探討高閘極介電層N通道金氧半電晶體的新穎閘極電流隨機電報量測法

Abstract

為了符合低功率的要求，閘極高介電材質的使用隨著閘級氧化層的微縮越來越有取代二氧化矽的趨勢。除了可以得到一樣的等效氧化層厚度之外，還可以明顯降低閘極漏電流超過三個數量級。但是高介電材質閘極有許多的可靠度問題，主要是來自於高介電閘極層中有許多缺陷抓取電荷，因此在實際電路操作時，會產生臨界電壓，汲極電流等的不穩定。 本論文中，將使用一個新的方法，稱作「閘極電流隨機電報訊號」方法來分析高介電材料閘極層中電荷抓取及放出的現象。透過給一固定的閘極電壓觀察閘極電流，閘極直接穿隧電流會在多個層次間振動，其原因來自於電荷在穿越閘極層時，會掉進閘極層裡面的缺陷並被抓住，但又容易藉著熱從缺陷中散逸。當電荷被抓取時會降低閘極穿隧電流，放出後電流又恢復，透過統計抓取及放出的時間，可以得到缺陷的特性，另外藉由觀察電流振幅了解在電路上的影響。 我們運用此方法來觀察三種不同的缺陷，包括製程產生的缺陷、元件經過不同電壓破壞之後產生的缺陷以及介電層在軟崩潰之後的影響。由此方法觀察到的閘極電流不穩定性可判斷出閘極介電層的劣化程度，不同程度的破壞會使電荷抓取及放出的機制受到影響。另外藉由改變溫度量測，可以更有效的了解此現象並且得知元件的可靠度。

In order to meet the requirement for low power circuit application, high-k gate dielectrics are being implemented in Si CMOS technologies with aggressive oxide thickness scaling. For the same EOT practical high-k gate dielectrics, one can provide significant reductions (>103) in the gate leakage. Reliability characteristics will be one of the primary goals of future development work, in which a large amount of traps in high-k bulk layer demonstrates the trapping and detrapping phenomena of carries. It causes the instability of threshold voltage, drain current, etc.

In this thesis, a newly method, Gate Current Random Telegraph Noise, will be utilized to analyze the phenomenon of carriers trapping/detrapping in high-k gate dielectrics. We observe gate current by biasing the gate at fixed voltage and gate direct tunneling current will show two or three levels. The cause is carriers trapping in the trap site during tunneling through gate dielectrics and detrapping by thermal emission. Gate current is suppressed when traps capture carriers and recovers as traps empty.

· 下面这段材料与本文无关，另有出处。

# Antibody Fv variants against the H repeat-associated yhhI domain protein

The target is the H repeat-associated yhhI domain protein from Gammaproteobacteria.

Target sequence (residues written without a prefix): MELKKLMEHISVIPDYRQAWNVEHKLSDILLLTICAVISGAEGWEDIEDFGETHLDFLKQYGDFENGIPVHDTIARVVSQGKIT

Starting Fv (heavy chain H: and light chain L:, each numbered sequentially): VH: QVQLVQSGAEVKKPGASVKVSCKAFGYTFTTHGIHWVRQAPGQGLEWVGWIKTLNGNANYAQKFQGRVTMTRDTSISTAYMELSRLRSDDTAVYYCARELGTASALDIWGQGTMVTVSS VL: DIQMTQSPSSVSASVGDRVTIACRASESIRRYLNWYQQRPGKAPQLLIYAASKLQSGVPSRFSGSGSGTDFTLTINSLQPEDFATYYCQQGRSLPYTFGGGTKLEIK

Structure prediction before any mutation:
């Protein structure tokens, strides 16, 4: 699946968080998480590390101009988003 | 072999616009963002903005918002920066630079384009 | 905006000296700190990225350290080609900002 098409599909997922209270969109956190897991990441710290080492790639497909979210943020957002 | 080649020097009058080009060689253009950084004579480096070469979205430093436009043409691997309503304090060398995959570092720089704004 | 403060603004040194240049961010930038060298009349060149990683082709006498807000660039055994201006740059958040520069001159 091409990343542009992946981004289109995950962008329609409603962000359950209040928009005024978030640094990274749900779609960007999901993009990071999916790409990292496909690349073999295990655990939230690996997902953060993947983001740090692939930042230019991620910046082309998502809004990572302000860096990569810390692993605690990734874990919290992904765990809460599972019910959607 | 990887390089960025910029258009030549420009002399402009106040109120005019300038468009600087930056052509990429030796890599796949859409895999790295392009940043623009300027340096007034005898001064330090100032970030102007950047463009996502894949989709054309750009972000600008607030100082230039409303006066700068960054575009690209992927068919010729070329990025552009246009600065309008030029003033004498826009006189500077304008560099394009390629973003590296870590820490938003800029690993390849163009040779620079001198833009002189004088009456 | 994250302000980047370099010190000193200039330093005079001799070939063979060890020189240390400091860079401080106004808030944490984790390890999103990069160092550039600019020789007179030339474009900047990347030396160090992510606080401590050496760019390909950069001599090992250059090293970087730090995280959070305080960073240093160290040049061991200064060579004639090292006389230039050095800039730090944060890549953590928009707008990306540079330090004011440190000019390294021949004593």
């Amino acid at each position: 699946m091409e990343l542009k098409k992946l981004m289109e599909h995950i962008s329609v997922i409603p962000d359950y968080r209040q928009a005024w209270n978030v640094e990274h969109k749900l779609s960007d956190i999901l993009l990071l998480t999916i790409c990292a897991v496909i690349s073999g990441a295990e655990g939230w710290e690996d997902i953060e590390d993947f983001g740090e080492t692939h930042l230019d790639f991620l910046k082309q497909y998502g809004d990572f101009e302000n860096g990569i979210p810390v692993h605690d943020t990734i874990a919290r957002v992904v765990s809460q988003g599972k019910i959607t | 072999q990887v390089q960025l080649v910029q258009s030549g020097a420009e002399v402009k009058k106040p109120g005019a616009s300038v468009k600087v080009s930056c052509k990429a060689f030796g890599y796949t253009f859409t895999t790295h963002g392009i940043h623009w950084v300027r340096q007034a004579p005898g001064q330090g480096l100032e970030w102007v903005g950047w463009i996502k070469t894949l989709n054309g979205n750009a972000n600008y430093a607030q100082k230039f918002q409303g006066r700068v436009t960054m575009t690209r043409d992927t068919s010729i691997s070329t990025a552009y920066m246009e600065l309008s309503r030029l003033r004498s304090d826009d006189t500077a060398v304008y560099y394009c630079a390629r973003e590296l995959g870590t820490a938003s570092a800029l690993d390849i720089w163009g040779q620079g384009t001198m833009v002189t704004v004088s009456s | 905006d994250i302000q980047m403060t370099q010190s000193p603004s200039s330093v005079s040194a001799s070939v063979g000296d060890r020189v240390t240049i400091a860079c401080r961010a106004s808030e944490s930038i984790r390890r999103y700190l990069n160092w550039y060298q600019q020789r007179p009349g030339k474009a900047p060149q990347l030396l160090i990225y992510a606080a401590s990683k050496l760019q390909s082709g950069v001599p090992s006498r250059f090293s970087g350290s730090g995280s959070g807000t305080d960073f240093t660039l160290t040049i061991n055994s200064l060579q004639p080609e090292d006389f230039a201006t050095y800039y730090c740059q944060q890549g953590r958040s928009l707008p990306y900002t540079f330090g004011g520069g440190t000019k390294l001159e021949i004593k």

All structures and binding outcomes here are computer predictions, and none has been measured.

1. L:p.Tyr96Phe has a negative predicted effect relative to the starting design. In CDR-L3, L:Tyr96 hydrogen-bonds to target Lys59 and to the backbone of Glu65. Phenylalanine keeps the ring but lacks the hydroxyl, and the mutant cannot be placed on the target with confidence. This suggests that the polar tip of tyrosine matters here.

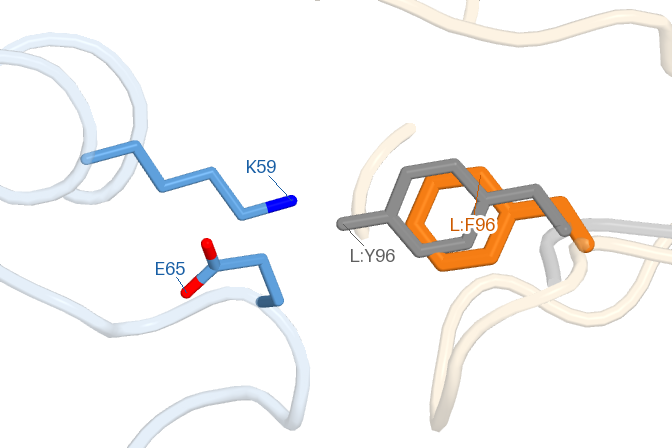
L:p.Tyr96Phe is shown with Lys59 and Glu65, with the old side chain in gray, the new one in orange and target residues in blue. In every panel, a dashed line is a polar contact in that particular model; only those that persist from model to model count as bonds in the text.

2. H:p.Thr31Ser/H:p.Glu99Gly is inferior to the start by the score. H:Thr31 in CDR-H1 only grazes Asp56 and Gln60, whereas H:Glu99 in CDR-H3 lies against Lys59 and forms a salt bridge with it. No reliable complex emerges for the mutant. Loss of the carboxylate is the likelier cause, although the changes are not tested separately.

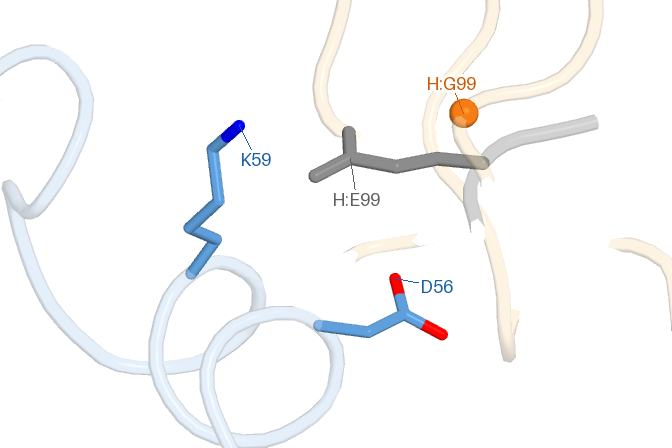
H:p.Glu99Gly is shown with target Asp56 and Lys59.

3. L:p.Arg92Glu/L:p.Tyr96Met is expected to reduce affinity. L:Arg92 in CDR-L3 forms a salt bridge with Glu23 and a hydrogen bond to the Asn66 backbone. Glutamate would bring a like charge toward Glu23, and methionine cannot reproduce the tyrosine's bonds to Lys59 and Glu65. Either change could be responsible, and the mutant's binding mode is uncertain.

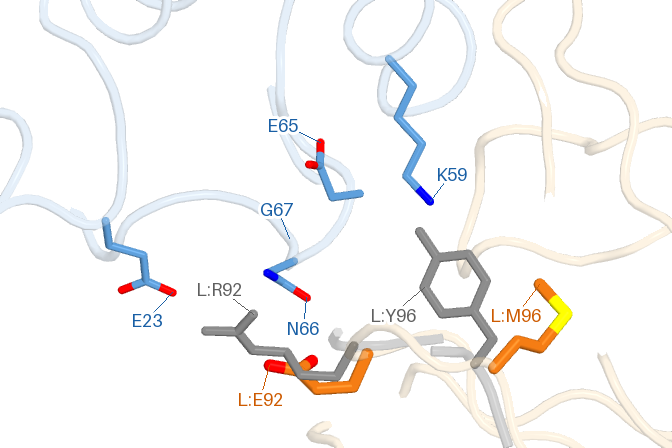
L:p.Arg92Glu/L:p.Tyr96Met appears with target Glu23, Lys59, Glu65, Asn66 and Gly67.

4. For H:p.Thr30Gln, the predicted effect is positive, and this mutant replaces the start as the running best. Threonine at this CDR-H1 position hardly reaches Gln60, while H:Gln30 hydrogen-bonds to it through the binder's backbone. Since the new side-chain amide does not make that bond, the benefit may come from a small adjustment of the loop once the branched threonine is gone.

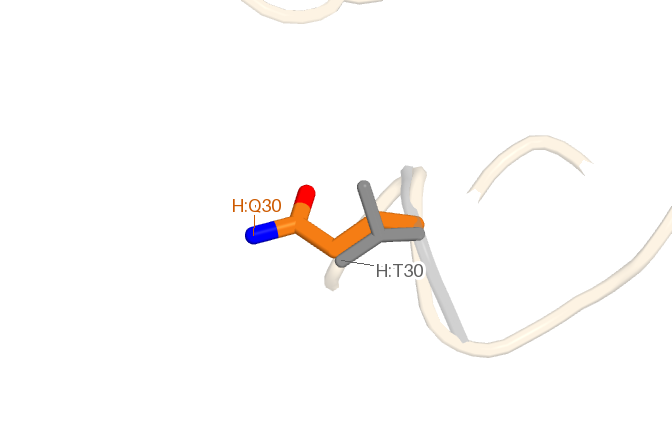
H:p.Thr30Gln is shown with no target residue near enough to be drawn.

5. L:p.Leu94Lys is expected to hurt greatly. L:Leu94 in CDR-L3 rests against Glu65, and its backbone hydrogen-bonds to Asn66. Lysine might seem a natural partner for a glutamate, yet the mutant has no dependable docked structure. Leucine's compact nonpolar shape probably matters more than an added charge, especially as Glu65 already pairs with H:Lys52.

By statistically extracting capture and emission time, we can understand the trap properties. Besides, the influence will be understood by observing the variation of current fluctuation.

We then apply this method to study three types of traps, including process induced traps, stress induced traps at distinct stress voltages, and post soft-breakdown character. Through the observation of gate current instability the degradation of gate dielectrics can be recognized. The experiment result shows the capture/emission mechanism affected by degrees of degradation. On the other hand, the appearance of gate current random telegraph noise is effectively investigated by measuring at different temperatures and the reliability of devices can be well understood.